Biden’s foreign policy team, dubbed “Obama 2.0,” includes US Secretary of State Antony Blinken, Deputy Secretary of State Wendy Sherman, US National Security Advisor Jake Sullivan and envoy to Iran Robert Malley – all of whom played a key role in negotiating the 2015 Iran nuclear deal. Iran has already adopted its maximalist position, demanding an end to US sanctions prior to negotiations with the US over the resumption of the nuclear deal. Having announced that it had begun increasing its uranium enrichment levels to 20% in late January in its most significant breach of the nuclear deal, Iran then followed up with the production of uranium metal according to the International Atomic Energy Agency, the UN atomic agency.  
Iran exhibited its willingness to assert its claims in the region as Biden prepared to take office when its forces seized a South Korean oil tanker in Persian Gulf waters in early January. Emboldened by the change in US presidency, Iran is already pushing more oil onto the market, even as sanctions remain in place, as it tests the Biden administration’s resolve. There is little doubt that Iran will weigh in on Oman – which has long been neutral in its diplomatic relations with Iran and its Arab Gulf neighbors – in the latter’s deliberations to normalize relations with Israel.

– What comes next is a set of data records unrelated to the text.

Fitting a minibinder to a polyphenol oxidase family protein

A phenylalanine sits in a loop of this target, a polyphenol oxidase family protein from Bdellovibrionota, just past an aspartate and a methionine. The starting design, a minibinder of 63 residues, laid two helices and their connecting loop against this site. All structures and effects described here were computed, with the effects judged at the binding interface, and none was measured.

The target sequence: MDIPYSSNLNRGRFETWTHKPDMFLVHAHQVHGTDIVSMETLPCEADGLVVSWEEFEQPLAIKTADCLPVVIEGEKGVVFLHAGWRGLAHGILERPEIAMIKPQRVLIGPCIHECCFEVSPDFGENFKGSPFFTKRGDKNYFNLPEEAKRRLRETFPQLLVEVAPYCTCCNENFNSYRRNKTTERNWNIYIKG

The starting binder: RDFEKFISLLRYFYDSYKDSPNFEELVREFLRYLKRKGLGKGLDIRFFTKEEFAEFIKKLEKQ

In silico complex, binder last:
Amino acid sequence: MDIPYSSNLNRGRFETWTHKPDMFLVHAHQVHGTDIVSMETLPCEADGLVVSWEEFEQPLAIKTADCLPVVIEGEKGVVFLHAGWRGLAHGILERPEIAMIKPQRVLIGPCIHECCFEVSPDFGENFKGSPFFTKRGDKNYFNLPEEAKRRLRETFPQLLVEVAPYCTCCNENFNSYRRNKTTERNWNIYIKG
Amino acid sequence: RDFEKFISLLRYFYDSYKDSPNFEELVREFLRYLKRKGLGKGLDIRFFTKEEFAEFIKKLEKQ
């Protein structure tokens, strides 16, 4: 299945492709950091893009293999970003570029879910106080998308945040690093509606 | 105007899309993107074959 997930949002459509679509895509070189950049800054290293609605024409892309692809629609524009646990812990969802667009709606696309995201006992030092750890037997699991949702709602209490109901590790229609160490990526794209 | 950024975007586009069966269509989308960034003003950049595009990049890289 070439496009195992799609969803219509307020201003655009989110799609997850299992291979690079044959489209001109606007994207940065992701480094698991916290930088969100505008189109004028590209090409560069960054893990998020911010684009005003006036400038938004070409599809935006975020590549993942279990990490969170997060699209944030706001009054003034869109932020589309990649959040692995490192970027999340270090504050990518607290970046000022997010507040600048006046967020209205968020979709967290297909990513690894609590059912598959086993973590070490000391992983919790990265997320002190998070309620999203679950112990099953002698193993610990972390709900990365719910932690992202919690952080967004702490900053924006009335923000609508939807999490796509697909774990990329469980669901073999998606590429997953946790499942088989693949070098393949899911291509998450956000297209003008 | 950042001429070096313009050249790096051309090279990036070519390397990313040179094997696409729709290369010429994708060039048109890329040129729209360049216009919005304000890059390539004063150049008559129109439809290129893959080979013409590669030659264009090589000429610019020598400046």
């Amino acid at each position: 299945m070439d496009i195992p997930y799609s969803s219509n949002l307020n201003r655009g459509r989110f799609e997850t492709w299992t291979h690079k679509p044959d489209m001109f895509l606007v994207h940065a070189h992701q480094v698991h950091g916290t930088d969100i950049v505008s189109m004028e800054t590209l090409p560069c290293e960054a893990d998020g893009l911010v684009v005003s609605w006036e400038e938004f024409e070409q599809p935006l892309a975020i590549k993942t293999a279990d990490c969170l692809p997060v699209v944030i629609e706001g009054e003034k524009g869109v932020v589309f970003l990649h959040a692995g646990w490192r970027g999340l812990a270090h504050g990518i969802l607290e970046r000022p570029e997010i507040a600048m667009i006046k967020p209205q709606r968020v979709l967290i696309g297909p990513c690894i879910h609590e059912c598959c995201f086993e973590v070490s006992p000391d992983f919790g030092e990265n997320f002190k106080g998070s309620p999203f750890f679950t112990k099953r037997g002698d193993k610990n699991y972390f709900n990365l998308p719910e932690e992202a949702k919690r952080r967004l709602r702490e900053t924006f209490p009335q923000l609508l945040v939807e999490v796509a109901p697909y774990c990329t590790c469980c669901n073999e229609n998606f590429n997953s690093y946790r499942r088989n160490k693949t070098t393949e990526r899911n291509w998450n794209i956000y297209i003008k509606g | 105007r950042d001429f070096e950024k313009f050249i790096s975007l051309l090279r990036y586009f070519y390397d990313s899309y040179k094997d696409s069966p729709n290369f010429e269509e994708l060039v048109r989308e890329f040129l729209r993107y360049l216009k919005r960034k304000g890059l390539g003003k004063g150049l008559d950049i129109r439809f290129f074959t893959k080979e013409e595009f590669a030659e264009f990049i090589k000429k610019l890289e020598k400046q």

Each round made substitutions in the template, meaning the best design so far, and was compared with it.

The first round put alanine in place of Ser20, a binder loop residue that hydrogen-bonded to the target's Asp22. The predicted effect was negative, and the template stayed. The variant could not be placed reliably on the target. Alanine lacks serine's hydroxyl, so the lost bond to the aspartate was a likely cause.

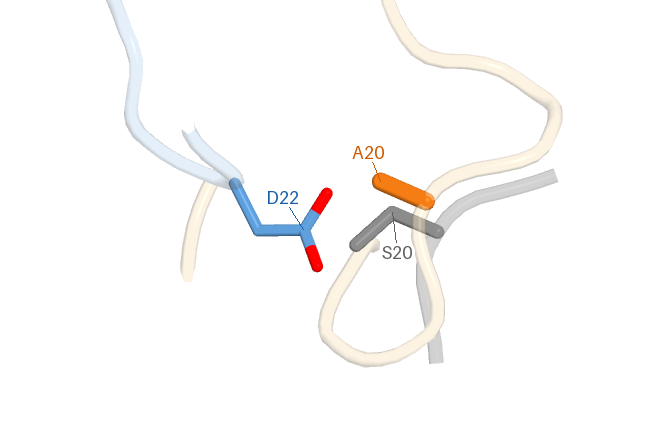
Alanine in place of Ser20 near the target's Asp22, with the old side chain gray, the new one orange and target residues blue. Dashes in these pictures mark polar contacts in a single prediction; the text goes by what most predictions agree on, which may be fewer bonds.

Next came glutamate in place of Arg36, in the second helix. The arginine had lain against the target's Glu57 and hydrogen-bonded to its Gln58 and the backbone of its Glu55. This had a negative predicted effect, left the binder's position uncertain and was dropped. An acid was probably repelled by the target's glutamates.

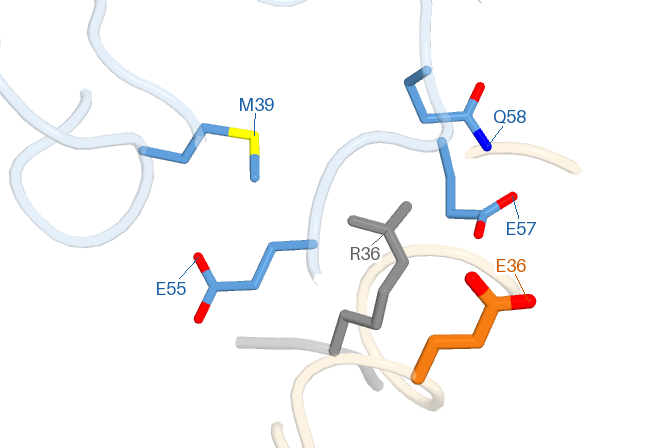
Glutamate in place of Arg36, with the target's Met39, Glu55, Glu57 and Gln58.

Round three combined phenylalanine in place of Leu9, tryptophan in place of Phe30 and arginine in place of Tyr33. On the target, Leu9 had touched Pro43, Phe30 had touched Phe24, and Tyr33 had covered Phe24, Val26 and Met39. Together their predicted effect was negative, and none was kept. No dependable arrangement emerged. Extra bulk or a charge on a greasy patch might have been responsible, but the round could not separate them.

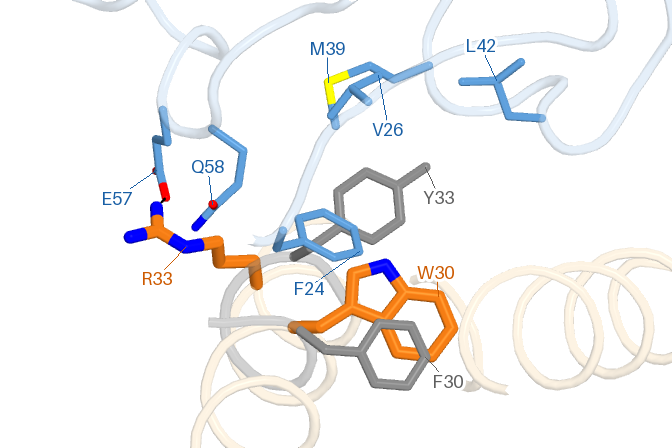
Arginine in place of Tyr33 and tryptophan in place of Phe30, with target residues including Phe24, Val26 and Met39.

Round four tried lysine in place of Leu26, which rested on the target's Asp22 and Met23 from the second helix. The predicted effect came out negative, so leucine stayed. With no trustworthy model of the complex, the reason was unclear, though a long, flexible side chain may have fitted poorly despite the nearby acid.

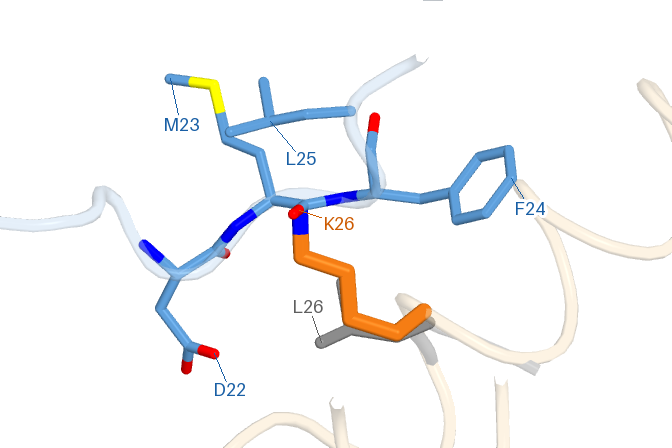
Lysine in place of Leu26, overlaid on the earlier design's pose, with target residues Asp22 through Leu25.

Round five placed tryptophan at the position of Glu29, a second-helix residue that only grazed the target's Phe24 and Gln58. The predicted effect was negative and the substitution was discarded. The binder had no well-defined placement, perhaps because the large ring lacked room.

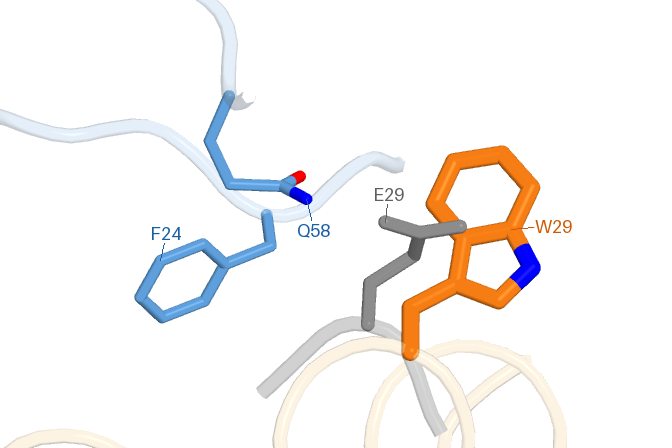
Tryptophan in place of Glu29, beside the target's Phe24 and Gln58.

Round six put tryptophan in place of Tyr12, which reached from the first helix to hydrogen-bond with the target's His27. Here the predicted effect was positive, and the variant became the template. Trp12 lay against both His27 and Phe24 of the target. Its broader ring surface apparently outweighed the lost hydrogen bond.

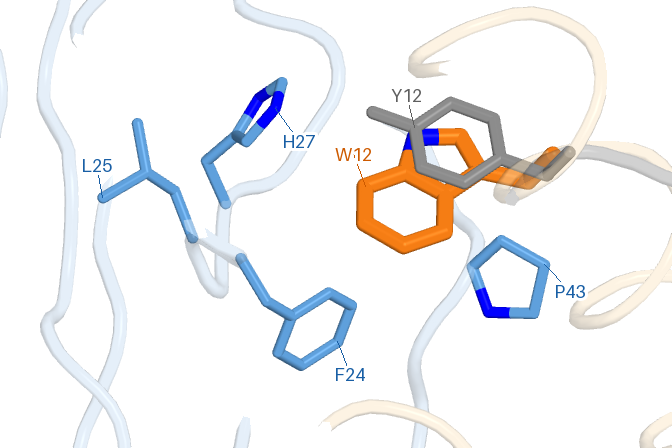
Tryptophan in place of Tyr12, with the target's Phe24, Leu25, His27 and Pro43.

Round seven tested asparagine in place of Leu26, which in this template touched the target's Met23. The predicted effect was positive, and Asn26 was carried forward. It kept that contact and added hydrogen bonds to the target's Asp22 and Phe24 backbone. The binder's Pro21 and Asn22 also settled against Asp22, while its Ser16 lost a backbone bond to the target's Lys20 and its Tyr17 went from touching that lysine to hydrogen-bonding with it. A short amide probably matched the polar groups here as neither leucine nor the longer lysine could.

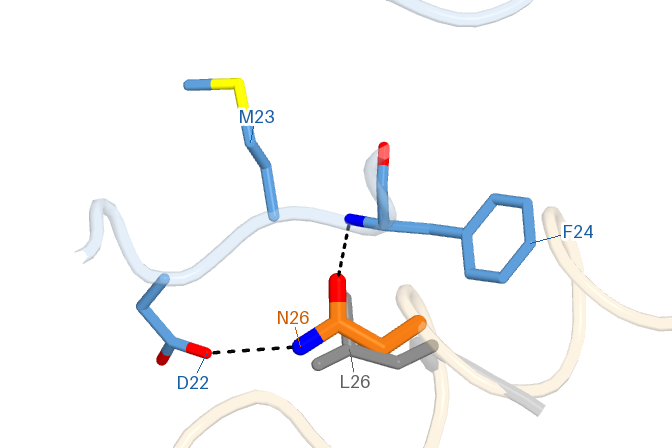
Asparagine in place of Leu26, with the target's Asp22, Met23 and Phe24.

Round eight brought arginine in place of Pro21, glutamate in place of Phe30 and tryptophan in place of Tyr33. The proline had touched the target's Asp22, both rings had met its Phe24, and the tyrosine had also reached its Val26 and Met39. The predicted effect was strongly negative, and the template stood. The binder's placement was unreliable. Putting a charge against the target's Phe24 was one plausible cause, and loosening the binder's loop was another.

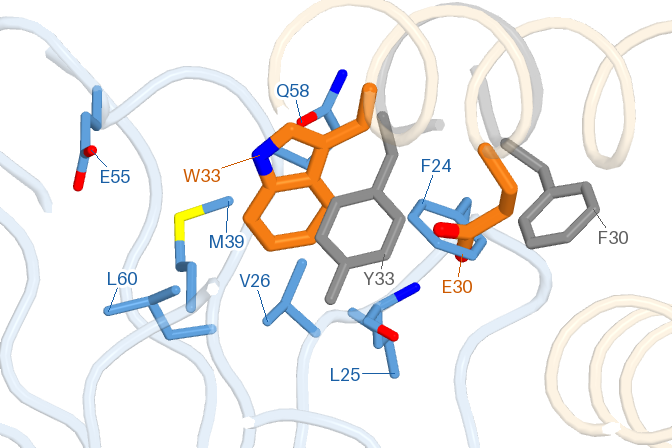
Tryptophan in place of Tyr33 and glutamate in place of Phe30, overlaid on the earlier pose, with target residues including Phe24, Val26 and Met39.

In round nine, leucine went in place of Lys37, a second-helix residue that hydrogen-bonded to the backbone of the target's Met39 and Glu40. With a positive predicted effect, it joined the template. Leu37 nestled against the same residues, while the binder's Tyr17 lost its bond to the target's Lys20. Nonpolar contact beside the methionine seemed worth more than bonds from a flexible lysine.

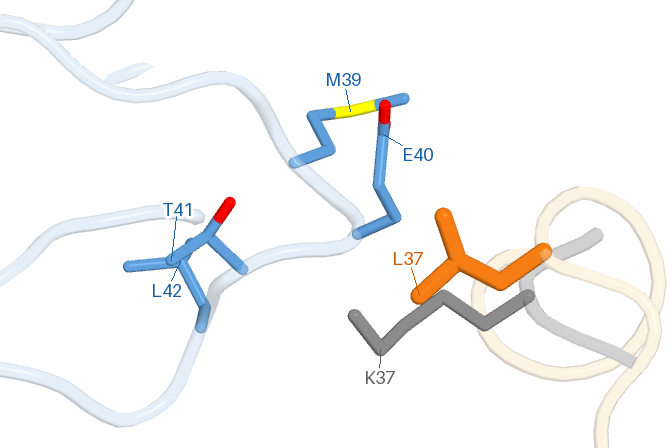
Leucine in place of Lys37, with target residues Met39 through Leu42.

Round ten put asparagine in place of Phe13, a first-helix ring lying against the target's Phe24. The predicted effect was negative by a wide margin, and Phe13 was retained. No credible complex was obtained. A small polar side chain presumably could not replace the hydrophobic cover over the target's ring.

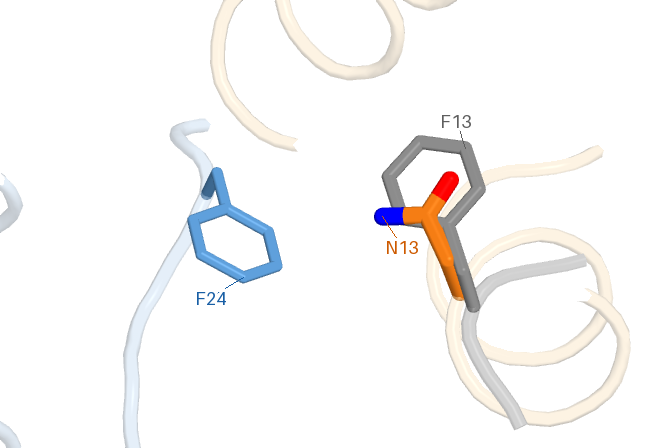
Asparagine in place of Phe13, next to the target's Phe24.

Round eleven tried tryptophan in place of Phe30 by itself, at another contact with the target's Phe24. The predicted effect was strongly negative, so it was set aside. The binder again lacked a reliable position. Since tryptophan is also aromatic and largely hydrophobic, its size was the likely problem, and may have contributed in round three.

Hanging together... or separately
Obama’s visceral distancing from Saudi Arabia, the UAE and its allies in the Gulf while “normalizing” Iran was perceived by the Gulf Arab monarchies as nothing short of betrayal. For them, the likely state of affairs under a Biden presidency would seem a terrible case of déjà vu. In their deliberations of statecraft, the moderate Gulf Arab leaders – along with their key allies in Egypt and Israel – may well ponder the words attributed to Benjamin Franklin on the eve of declaring independence for the Continental Congress in 1776 when he and his colleagues were putting their lives on the line: “we must all hang together, or... we shall all hang separately.”  
The writer is visiting senior research fellow at the Middle East Institute and National University of Singapore. He is a regular Forbes contributor and has published op-eds in the ‘South China Morning Post,’ ‘Asia Times,’ ‘Straits Times’ (Singapore), ‘Business Times’ (Singapore), ‘Business Standard’ (India), ‘Far Eastern Economic Review’ and elsewhere.